When I asked the WebMD MS Community if they ever got angry, I got over 50 responses. Some people said ‘all the time,’ others said they prayed and remembered their blessings when they felt anger coming on. Most said they tried hard not to show anger. Why is anger so difficult?
Why Anger Is Hard
Right now, I’m in psychotherapy, and I’m studying Dr. Mate’s book. He says healthy anger is a kind of boundary-setting: ‘No, I will not let you push me around.’ It’s not long-lasting; you use it to protect yourself; then put it down.
As a young child, I could scream with the best of them, but I lost the ability at a very early age. Dr. Maté says this loss usually happens through trauma. Child raising practices in the West are traumatizing – think taking newborns away from their mother and putting them alone in an incubator. We lose confidence to speak up for ourselves before we can speak at all.
In my case, I think my parents really loved me, but they were highly stressed and needed comfort. I somehow decided my own needs were less important. I learned that anger wasn’t safe. It got me in trouble; it upset my caregivers. It now feels easier and safer to avoid expressing anger. People seem to like me better; they don’t hit me.
I have learned to fear anger -- other people’s as well as my own. I avoid being around it. I try to calm people down when they’re upset. I guess there’s nothing wrong with that, unless it involves sacrificing my own needs to make them feel better.
Your story may be different, but I’ll bet most readers find self-defense difficult. Most of us have been traumatized, and our response to our trauma influences how our immune systems work.
Health Benefits of Anger
Being angry can cause harm. It raises blood pressure; it may provoke violence. But did you know anger also releases adrenalin, which makes us feel more alive and able to accomplish more? It produces dopamine and serotonin, which raise our mood and reduce our anxiety. Anger reduces levels of the stress hormone cortisol, too much of which causes all kinds of problems.
Anger is healthier than chronic sadness, healthier than worrying. It reduces inflammation, and MS is an inflammatory disease. Since I have started trying to express anger more easily, I have noticed that when I do, I feel better for hours. I don’t know about the long-term effects on my MS yet.
Doing Anger Right
I think the bottom line is, if we don’t get angry with others when they are hurting us, the anger doesn’t go away. Where does it go? If we don’t process it some other way, we turn it on ourselves.
We have to learn to speak up for what we need and want. Long-term unexpressed anger causes all kinds of harm in our bodies and our relationships. Simmering anger is called resentment, and it is a killer, “like taking poison and expecting the other person to die.” Anger should be expressed, acted on, and let go.
Sometimes, the ones doing us wrong are too powerful or too far away to safely reach with our anger. This is a major reason people who are poor or from groups who experience discrimination have much worse health. They are denied expression of their righteous anger.

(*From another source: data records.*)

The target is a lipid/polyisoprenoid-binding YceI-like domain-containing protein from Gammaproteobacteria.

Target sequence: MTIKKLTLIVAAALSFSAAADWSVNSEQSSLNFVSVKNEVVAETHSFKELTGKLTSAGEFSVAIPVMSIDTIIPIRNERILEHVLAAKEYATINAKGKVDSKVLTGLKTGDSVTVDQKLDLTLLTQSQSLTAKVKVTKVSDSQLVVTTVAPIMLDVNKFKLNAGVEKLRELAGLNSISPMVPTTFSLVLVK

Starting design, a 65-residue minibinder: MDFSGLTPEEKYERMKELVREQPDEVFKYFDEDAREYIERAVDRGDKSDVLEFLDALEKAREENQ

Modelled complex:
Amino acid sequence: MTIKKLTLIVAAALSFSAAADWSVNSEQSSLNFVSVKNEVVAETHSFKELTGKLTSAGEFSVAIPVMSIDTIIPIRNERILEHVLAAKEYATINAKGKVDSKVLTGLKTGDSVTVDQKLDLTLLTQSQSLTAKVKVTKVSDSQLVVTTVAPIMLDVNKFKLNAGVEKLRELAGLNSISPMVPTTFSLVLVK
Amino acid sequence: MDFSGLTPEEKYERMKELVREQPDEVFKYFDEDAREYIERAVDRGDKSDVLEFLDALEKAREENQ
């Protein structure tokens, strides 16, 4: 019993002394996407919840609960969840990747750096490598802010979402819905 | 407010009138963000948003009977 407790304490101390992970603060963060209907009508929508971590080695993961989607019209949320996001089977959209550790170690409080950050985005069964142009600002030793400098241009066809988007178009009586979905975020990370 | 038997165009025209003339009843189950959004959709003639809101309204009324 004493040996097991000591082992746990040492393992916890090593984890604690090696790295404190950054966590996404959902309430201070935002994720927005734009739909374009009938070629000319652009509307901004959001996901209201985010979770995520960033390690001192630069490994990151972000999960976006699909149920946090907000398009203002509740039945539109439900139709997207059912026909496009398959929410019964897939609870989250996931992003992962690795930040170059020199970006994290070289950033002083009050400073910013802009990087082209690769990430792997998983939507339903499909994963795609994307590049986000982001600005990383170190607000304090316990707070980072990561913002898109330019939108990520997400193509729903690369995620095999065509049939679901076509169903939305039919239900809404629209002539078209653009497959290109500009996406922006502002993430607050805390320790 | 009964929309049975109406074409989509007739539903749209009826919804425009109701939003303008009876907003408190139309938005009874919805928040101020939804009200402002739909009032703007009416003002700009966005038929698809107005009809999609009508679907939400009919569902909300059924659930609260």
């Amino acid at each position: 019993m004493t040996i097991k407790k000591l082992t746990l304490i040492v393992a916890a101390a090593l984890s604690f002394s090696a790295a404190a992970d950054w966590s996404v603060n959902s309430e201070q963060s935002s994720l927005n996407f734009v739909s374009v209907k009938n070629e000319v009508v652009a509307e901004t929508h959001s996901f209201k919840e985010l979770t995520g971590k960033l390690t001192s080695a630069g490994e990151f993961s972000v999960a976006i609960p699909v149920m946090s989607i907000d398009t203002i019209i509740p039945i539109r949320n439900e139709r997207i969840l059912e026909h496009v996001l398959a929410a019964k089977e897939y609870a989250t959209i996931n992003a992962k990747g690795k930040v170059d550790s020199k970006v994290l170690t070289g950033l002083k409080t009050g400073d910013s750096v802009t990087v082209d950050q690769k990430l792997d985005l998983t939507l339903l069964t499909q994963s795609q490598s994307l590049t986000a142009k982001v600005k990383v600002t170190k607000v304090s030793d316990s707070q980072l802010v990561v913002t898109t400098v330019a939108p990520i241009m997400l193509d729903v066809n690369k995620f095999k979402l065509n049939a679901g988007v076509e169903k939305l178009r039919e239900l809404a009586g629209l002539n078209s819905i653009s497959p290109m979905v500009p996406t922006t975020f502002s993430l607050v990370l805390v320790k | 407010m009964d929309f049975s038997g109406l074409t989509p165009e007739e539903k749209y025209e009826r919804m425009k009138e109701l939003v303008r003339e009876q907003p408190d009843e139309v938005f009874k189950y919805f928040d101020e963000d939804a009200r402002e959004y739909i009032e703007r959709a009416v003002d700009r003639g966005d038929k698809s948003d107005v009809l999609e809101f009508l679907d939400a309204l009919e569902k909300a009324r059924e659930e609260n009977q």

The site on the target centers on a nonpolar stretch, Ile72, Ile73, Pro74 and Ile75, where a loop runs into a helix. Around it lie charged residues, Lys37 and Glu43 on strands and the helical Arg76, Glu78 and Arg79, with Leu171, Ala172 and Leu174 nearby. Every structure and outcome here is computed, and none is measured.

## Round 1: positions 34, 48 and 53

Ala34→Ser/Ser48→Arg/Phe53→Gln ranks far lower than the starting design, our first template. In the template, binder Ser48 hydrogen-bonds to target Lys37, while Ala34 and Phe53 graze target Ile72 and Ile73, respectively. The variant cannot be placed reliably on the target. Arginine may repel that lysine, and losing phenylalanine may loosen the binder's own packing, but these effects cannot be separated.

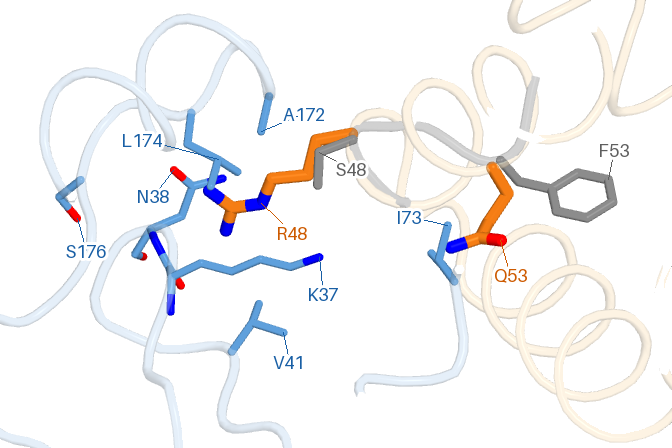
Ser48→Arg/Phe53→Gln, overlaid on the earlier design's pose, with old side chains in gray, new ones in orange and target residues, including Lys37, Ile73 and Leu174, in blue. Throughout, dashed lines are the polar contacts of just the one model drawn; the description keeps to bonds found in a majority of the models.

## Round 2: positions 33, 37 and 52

We might have to be creative in actions we take and realize we might not see any results any time soon. Even a strongly-worded letter might make us feel better. (Customer reviews are good for that.)
Sometimes we can find other ways to process our anger. Exercise, physical contact, and doing pleasurable things will help our bodies produce endorphins, dopamine, and the other feel-good hormones such as serotonin. Those things may help us deal with anger we cannot safely express. Meditation and prayer might help too. But chronically stifling our anger means leaving ourselves defenseless against the world. I don’t mean be a jerk, but my goal is to not always be the one who gets out of the way. Other people can do that, too.